Criterion 3: Clarity of scope and impact
Consultation documents should be clear about the consultation process, what is being proposed, the scope to influence and the expected costs and benefits of the proposals.
This criterion stresses the importance of being absolutely clear about the reason for the consultation exercise and how it will be run. It also stresses the importance of being clear regarding what the consultation is about and requires that any Impact Assessment work is integral to the consultation document so that the consultation is truly about getting good evidence on which to base policy decisions. Consideration should be given to using consultation exercises to seek views on the coverage of new policies and to seek views on approaches to different groups to ensure proportionate implementation.

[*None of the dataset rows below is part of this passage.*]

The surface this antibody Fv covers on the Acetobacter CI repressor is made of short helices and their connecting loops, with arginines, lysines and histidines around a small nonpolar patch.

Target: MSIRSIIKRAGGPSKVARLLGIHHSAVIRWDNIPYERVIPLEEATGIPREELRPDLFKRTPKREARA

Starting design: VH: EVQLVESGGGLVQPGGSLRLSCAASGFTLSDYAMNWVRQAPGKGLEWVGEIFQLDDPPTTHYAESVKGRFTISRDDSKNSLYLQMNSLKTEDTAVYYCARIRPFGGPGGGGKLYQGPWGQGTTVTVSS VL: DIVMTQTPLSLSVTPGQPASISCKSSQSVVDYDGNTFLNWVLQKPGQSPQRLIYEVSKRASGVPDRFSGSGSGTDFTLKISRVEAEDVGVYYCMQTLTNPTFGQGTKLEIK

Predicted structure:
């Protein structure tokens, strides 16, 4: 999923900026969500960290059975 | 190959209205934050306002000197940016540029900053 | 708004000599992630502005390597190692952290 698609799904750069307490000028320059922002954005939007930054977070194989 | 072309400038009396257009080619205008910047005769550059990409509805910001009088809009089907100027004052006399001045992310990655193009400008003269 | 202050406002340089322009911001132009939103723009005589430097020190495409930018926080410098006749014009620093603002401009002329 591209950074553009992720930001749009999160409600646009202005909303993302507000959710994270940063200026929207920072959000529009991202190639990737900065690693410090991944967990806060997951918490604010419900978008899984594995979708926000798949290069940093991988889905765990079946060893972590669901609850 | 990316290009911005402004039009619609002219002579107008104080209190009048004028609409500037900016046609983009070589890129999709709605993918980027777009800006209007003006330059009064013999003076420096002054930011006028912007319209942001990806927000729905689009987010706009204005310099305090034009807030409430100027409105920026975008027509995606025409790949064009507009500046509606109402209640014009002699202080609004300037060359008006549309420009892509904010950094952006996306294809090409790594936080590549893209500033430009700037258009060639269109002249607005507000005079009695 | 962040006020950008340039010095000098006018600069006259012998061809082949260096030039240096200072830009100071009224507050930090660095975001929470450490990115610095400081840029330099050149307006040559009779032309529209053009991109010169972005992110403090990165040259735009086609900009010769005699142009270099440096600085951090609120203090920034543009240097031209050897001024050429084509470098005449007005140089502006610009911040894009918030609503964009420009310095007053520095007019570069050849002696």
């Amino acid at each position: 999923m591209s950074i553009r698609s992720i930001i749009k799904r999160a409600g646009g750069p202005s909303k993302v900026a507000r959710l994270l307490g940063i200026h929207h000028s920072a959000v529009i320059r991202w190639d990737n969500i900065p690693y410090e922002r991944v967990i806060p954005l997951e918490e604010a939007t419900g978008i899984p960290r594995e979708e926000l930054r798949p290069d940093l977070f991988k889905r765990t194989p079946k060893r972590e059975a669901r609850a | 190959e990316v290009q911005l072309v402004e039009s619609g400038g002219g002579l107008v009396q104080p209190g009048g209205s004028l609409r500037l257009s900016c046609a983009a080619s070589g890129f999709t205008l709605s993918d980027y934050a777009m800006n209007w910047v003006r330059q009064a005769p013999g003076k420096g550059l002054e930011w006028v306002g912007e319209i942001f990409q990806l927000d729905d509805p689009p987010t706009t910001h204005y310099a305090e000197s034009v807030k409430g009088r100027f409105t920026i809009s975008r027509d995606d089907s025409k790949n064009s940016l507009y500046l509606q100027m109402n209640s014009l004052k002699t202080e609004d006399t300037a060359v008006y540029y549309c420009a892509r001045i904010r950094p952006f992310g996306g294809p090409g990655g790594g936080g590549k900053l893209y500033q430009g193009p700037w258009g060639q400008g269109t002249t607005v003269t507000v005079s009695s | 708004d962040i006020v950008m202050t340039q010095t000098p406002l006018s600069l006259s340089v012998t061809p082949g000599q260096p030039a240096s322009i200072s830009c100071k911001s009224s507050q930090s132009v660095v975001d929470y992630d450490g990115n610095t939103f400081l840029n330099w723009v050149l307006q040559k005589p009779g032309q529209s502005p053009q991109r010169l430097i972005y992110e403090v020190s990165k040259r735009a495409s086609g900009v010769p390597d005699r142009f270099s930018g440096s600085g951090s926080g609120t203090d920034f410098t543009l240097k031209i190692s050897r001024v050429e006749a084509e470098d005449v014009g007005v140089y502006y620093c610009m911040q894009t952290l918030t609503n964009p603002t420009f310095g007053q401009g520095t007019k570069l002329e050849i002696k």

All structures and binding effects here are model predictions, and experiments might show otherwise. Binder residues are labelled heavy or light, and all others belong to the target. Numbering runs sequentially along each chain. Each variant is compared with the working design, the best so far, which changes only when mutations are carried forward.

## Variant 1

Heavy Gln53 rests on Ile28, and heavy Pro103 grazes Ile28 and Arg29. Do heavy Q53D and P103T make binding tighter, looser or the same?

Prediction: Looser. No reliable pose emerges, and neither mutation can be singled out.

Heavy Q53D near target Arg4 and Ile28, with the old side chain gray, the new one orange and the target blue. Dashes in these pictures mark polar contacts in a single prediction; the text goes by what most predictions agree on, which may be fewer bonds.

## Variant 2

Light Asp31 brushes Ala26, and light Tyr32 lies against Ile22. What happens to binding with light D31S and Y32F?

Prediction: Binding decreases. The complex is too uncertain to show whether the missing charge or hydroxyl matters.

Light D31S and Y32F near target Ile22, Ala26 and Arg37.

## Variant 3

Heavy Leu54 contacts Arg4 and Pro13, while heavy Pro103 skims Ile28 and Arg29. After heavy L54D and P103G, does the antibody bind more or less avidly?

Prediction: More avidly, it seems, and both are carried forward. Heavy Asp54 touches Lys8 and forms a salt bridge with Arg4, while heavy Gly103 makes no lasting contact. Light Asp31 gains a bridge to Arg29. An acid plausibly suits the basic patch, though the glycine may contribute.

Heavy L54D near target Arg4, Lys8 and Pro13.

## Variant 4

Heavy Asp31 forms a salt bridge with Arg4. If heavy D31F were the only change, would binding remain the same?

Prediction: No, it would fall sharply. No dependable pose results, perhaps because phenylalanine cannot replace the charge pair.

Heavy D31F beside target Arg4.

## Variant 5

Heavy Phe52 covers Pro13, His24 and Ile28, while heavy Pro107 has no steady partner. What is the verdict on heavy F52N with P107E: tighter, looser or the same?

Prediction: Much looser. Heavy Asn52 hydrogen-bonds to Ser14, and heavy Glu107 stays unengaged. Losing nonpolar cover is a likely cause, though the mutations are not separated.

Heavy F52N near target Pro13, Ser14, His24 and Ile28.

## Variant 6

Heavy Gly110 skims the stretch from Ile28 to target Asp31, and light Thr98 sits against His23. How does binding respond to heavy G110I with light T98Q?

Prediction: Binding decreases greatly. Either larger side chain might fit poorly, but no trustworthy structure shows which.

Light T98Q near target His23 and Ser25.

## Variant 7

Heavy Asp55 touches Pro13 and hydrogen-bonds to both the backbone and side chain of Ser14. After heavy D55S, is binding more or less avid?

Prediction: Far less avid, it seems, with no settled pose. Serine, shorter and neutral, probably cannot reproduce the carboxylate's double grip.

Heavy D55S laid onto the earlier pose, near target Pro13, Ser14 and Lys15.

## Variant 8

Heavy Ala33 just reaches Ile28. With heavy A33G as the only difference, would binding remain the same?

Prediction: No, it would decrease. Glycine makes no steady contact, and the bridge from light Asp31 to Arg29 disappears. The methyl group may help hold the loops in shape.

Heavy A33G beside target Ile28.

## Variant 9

Criterion 4: Accessibility of consultation exercises
Consultation exercises should be designed to be accessible to, and clearly targeted at, those people the exercise is intended to reach.
This criterion is about the importance of stakeholder-mapping and designing processes around the audiences each consultation needs to reach. It also talks about the importance of making it easy to work out quickly whether a consultation is of interest/relevance to the reader through the adoption of a standard table of basic information.
Criterion 5: The burden of consultation
Keeping the burden of consultation to a minimum is essential if consultations are to be effective and if consultees’ buy-in is to be obtained.
This criterion is about acknowledging that consultation fatigue is real. Making best possible use of existing data and asking consultees to add to it or validate it is generally less burdensome than asking again for the same information. The criterion also talks about joining up consultation exercises and keeping to a minimum any administration associated with consultation. Intelligent use of new technology can also, in some circumstances and for some stakeholders, help reduce the burden of consultation.
Criterion 6: Responsiveness of consultation exercises
Consultation responses should be analysed carefully and clear feedback should be provided to participants following the consultation.
This criterion deals with the analysis of all input received during consultation exercises and keeping people informed following consultation exercises, primarily through the production of a summary of the responses and explaining how the consultation exercise has influenced policy development. This should normally be published before or alongside any further action such as the laying of a bill before Parliament. The criterion also addresses the requirement to provide consultees with the possibility to submit comments to the Department's Consultation Co-ordinator regarding the process of the consultation exercises.
Criterion 7: Capacity to consult
Officials running consultations should seek guidance in how to run an effective consultation exercise and share what they have learned from the experience.
This criterion covers the need for organisations adopting the Code to appoint a Consultation Co-ordinator and briefly sets out the Co-ordinator's role. The criterion also talks about monitoring effectiveness of consultations and sharing learning.